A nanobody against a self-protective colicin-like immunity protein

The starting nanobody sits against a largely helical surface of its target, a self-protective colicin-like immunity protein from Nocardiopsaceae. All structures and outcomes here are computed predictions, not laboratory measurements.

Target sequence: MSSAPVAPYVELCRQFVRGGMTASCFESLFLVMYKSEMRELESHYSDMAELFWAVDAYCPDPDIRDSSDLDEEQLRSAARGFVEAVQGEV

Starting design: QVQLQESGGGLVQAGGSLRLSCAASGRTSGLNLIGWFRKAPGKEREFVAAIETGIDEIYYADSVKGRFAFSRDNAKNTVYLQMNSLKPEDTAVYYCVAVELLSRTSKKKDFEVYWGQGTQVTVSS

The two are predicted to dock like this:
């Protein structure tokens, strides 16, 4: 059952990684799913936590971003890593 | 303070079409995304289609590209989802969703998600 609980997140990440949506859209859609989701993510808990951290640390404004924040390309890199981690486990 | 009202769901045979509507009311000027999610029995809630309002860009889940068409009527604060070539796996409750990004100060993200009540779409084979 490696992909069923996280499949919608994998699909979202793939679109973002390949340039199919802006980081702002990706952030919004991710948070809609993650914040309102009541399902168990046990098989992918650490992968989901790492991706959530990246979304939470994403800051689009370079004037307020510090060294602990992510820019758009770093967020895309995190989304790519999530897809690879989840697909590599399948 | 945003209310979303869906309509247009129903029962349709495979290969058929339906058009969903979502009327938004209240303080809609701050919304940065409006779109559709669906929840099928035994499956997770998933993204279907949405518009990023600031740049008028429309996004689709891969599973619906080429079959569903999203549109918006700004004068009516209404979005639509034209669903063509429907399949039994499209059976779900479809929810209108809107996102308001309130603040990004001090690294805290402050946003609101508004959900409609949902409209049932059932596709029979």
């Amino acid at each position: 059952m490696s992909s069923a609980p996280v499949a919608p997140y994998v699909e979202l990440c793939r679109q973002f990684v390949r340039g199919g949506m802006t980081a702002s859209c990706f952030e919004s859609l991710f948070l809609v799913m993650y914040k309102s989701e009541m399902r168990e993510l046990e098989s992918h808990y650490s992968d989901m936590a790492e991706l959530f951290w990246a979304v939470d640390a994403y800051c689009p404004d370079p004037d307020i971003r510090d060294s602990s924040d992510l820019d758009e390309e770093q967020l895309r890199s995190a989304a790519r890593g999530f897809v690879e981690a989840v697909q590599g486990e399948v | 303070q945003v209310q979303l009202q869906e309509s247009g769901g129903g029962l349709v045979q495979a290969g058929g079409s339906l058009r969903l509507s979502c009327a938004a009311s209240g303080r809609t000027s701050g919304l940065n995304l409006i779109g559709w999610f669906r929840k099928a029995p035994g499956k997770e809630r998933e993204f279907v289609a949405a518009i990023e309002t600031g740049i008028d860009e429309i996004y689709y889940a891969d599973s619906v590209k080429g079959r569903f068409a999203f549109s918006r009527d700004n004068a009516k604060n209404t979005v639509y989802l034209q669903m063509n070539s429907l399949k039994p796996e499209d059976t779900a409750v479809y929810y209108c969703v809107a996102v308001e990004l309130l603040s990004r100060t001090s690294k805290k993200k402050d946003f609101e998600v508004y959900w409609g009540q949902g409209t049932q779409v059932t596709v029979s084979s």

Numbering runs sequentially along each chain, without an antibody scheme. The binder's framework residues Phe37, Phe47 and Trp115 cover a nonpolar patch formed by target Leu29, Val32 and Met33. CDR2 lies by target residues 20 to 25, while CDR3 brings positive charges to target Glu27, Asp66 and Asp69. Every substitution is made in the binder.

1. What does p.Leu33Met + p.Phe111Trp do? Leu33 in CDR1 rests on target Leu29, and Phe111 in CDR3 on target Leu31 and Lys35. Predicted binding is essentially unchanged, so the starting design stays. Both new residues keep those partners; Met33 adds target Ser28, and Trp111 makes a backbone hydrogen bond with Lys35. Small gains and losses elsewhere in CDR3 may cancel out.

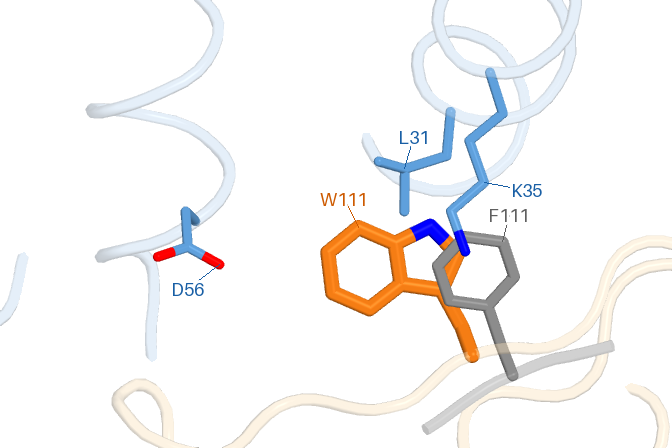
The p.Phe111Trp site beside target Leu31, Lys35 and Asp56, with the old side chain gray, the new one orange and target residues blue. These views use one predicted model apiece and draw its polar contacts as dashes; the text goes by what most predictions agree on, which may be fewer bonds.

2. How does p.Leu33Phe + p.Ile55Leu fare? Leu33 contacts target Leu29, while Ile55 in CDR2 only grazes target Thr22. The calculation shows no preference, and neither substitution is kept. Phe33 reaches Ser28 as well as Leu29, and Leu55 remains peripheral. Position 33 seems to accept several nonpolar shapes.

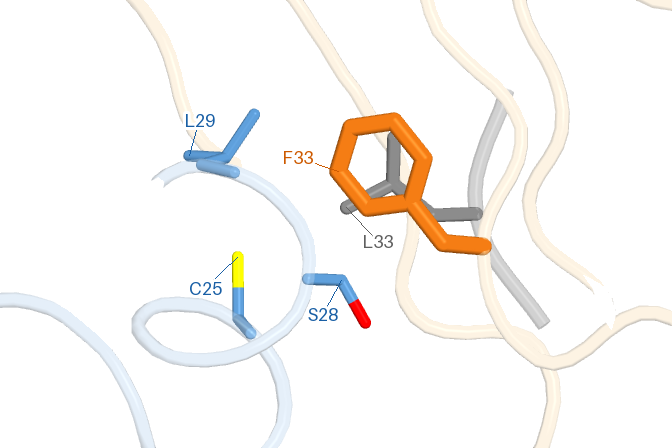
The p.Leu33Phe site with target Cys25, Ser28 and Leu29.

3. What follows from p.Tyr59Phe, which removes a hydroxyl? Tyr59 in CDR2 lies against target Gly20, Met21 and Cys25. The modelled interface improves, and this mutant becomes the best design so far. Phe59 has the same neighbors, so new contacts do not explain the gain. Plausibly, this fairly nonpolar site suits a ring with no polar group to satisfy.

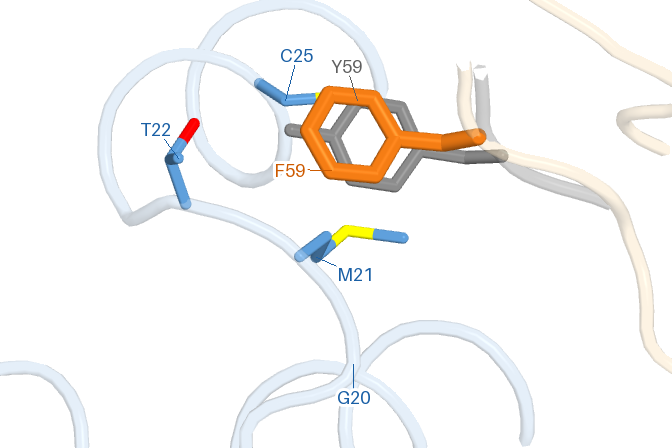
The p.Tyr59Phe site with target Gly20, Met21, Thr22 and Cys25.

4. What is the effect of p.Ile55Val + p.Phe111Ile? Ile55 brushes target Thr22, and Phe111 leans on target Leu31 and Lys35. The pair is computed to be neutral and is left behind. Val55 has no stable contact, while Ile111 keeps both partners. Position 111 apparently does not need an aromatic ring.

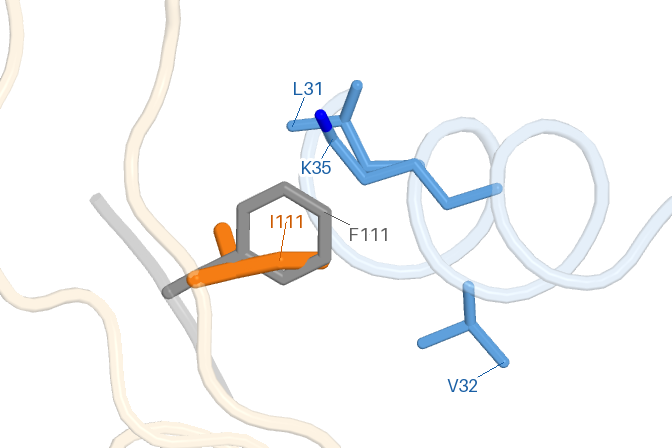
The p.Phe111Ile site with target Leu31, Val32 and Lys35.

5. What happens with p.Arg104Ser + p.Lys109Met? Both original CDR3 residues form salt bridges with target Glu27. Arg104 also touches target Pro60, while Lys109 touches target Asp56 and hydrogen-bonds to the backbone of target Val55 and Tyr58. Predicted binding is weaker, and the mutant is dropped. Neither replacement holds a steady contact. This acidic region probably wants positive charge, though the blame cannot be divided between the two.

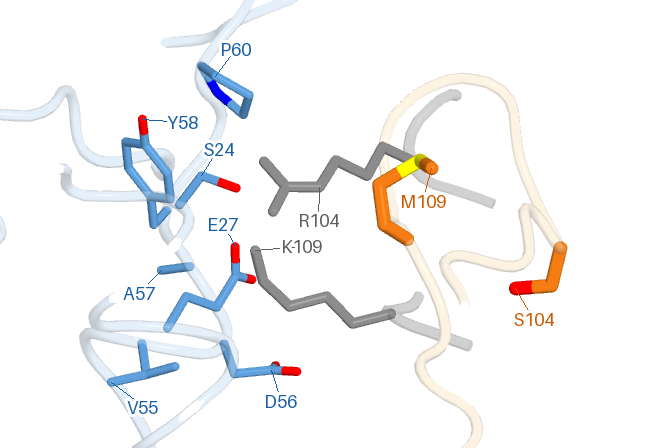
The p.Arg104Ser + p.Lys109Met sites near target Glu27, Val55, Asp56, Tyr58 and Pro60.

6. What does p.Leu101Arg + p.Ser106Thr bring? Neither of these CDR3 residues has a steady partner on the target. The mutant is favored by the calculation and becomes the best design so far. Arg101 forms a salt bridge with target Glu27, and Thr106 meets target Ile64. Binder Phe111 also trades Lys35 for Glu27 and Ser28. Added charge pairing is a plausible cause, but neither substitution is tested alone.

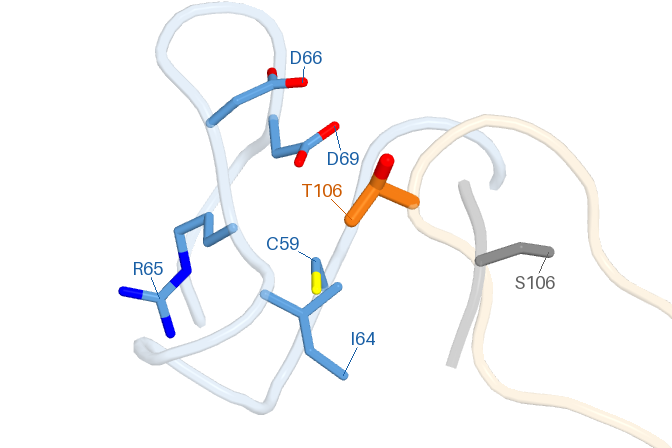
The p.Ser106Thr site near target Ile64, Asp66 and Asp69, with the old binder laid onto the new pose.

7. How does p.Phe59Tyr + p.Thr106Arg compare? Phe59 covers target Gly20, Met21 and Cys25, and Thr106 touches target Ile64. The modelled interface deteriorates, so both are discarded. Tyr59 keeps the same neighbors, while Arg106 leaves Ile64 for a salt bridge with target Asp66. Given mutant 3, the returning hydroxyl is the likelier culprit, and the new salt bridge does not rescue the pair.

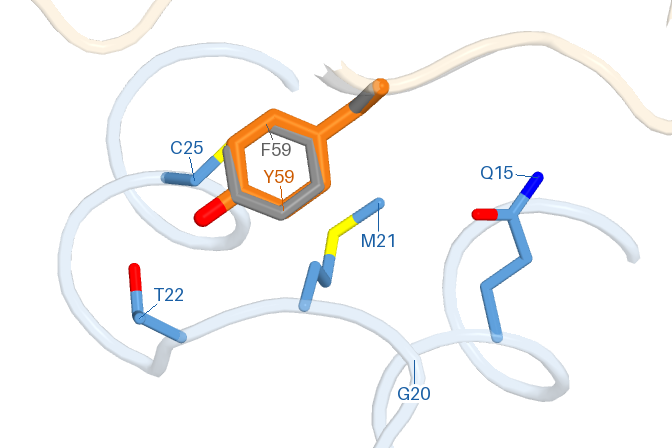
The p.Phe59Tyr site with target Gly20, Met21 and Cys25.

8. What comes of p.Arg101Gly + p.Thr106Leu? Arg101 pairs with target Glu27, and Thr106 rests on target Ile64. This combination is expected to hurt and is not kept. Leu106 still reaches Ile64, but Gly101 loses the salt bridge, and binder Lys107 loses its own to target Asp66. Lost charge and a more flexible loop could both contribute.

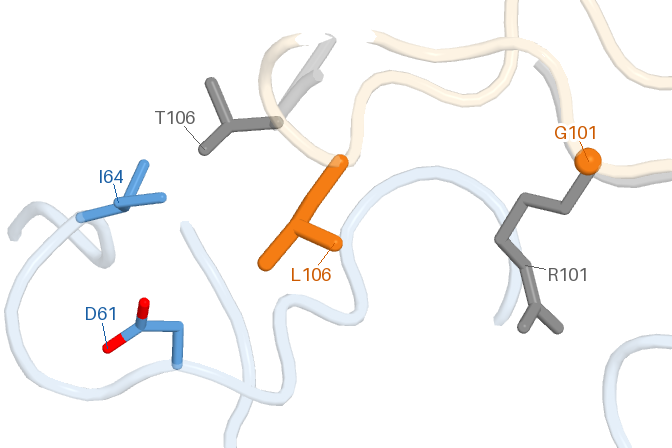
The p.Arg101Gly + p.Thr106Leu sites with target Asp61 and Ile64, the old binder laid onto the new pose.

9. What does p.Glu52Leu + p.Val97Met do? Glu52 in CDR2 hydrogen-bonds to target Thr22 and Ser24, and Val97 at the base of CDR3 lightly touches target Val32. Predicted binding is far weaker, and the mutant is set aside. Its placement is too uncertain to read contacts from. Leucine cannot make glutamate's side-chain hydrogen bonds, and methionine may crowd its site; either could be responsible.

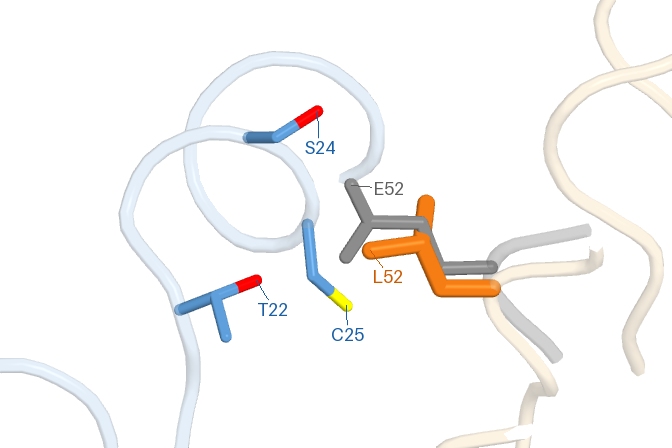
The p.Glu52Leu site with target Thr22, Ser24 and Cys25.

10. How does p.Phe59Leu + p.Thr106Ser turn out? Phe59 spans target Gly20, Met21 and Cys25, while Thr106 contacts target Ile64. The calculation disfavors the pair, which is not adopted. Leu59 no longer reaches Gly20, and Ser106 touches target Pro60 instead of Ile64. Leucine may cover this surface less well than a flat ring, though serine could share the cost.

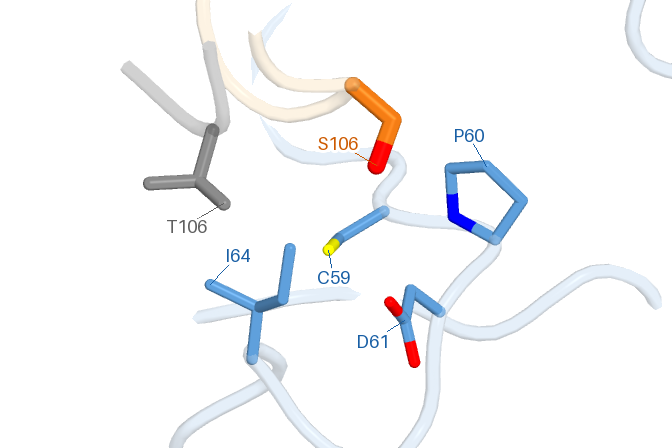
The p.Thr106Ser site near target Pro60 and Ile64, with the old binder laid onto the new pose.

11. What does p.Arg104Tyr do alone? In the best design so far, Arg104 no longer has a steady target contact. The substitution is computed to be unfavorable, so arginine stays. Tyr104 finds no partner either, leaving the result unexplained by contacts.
⁂
● **Activity**: Extract the part of the records that opens with the line containing "The p.Glu52Leu site" and closes with the line containing "The p.Thr106Ser site". Take only those lines, exactly, and no pictures.

● **Answer to this task**:
The p.Glu52Leu site with target Thr22, Ser24 and Cys25.

10. How does p.Phe59Leu + p.Thr106Ser turn out? Phe59 spans target Gly20, Met21 and Cys25, while Thr106 contacts target Ile64. The calculation disfavors the pair, which is not adopted. Leu59 no longer reaches Gly20, and Ser106 touches target Pro60 instead of Ile64. Leucine may cover this surface less well than a flat ring, though serine could share the cost.

The p.Thr106Ser site near target Pro60 and Ile64, with the old binder laid onto the new pose.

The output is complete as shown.